Asplenium ascensionis
- Conservation status: Vulnerable (IUCN 3.1)

Scientific classification
- Kingdom: Plantae
- Clade: Tracheophytes
- Division: Polypodiophyta
- Class: Polypodiopsida
- Order: Polypodiales
- Suborder: Aspleniineae
- Family: Aspleniaceae
- Genus: Asplenium
- Species: A. ascensionis
- Binomial name: Asplenium ascensionis S.Watson

= Asplenium ascensionis =

- Genus: Asplenium
- Species: ascensionis
- Authority: S.Watson
- Conservation status: VU

Species of fern in the spleenwort family

Asplenium ascensionis is a species of fern in the family Aspleniaceae that is endemic to Ascension Island. Its natural habitats are receding due to introduced vegetation. It is threatened by habitat loss.

==Distribution and habitat==
A. ascensionis is endemic to central Ascension Island in the South Atlantic Ocean, where it grows on Green Mountain and the surrounding areas at altitudes of 430-770 m above sea level.

==Description==
A. ascensionis is a small fern with a creeping habit.
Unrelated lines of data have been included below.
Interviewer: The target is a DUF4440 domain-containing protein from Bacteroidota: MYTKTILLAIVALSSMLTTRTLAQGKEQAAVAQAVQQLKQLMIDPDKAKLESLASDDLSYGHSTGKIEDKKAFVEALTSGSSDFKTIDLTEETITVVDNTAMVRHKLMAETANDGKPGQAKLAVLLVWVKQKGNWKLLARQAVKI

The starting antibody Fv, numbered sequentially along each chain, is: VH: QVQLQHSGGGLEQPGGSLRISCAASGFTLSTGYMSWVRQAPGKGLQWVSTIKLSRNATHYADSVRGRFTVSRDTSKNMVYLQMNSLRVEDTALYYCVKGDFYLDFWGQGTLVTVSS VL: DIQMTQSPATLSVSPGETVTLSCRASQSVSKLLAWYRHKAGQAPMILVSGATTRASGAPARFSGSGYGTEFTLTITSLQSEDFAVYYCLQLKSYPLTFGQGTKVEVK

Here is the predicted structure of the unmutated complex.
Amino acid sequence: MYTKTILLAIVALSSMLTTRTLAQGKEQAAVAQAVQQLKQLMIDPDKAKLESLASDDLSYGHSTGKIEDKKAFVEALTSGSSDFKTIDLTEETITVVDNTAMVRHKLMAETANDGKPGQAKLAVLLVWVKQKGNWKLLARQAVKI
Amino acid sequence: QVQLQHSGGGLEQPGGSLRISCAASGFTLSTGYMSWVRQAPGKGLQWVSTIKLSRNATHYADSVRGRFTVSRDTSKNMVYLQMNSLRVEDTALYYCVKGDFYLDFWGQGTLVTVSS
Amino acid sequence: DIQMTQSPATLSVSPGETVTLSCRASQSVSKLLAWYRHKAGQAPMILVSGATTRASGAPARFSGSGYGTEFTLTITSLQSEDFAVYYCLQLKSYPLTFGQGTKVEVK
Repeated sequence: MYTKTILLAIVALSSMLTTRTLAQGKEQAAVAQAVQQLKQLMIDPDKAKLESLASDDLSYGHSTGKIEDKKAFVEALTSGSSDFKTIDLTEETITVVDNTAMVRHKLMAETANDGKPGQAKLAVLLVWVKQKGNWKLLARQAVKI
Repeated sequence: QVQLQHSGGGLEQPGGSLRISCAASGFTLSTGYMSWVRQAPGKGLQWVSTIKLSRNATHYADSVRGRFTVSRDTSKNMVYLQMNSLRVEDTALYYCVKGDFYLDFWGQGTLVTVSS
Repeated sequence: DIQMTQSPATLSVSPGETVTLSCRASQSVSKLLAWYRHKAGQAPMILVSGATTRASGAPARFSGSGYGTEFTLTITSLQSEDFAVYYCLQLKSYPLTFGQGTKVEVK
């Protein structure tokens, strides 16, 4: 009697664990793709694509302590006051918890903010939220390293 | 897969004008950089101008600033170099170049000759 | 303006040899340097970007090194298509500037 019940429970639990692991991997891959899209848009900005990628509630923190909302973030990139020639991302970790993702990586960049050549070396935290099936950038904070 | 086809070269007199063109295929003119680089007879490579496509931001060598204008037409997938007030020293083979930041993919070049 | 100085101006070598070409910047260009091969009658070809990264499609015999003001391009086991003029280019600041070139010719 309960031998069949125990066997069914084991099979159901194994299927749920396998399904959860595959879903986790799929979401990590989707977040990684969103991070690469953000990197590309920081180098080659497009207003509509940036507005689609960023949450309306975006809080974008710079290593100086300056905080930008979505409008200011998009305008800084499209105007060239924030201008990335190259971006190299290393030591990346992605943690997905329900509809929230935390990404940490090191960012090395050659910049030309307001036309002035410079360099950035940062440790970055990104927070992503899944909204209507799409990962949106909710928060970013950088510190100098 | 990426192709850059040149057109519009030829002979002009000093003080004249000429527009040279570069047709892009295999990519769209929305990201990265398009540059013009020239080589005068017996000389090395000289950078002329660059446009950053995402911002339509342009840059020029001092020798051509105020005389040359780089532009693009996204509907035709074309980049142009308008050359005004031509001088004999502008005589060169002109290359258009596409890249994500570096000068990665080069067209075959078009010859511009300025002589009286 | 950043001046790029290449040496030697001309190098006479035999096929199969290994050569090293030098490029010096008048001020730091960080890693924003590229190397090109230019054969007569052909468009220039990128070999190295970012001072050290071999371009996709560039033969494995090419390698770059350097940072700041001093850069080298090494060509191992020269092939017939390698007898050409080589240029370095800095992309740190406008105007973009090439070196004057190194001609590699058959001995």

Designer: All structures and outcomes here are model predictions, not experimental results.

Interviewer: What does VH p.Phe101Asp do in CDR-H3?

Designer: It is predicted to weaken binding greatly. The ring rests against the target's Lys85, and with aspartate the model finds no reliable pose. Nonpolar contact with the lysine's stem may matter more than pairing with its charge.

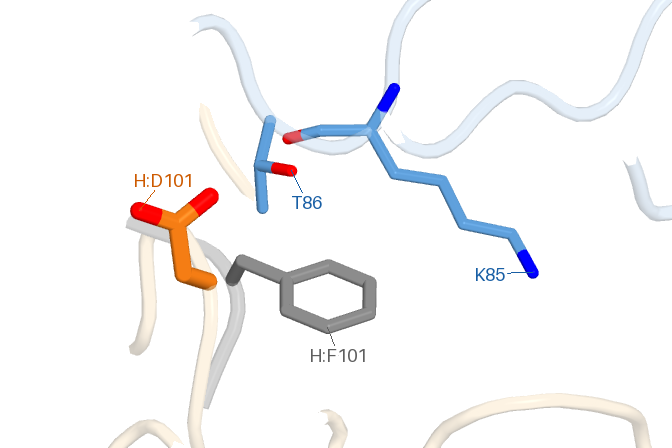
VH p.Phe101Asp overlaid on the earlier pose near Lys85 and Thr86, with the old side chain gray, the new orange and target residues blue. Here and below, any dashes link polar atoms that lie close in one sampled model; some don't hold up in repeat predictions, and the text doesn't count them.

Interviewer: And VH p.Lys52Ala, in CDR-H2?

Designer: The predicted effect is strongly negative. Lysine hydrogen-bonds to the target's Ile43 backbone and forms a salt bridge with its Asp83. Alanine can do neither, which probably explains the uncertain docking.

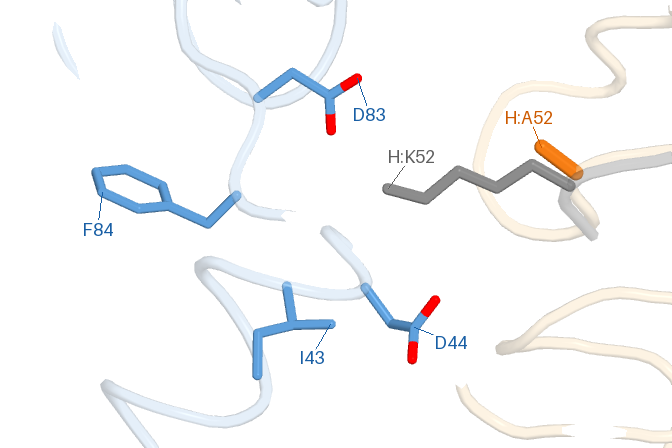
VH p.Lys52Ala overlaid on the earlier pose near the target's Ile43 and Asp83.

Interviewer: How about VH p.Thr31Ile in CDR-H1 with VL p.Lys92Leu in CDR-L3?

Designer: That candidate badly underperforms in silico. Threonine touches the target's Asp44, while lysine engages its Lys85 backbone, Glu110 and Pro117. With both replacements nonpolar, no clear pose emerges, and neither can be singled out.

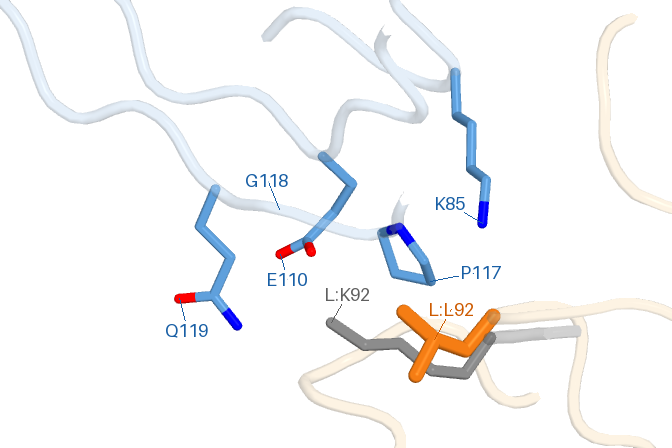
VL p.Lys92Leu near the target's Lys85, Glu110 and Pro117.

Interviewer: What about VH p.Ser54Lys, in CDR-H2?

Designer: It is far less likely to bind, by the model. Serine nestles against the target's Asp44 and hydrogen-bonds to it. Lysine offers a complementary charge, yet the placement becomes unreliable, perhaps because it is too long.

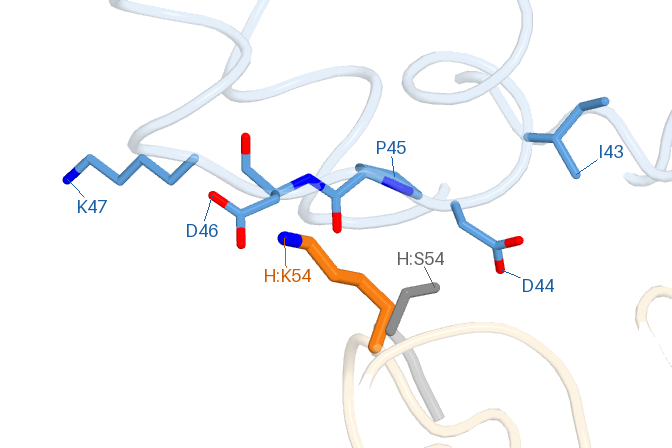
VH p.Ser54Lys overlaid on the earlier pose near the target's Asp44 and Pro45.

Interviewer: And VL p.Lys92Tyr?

The fronds measure 3-6 in long with 15–25 irregularly-shaped pinnae on each side.

==Ecology==
Adult A. ascensionis plants are capable of reproducing vegetatively, with small plantlets growing from the tips of the fronds, or sexually, with spores that are dispersed by the wind. Spores seem to require damp, shaded conditions to germinate, with most young plants and gametophytes occurring in sheltered crevices.

==Conservation status==
A. ascensionis is listed as vulnerable by the International Union for the Conservation of Nature under criteria B1ab(iii) and B2ab(iii), based on its restricted area of occupancy and the decline of its habitat. It is primarily threatened by invasive species.

All known populations of A. ascensionis are located within the boundaries of Green Mountain National Park, a protected area, and the species is protected under a local wildlife protection ordinance that prohibits the taking or damaging of scheduled species.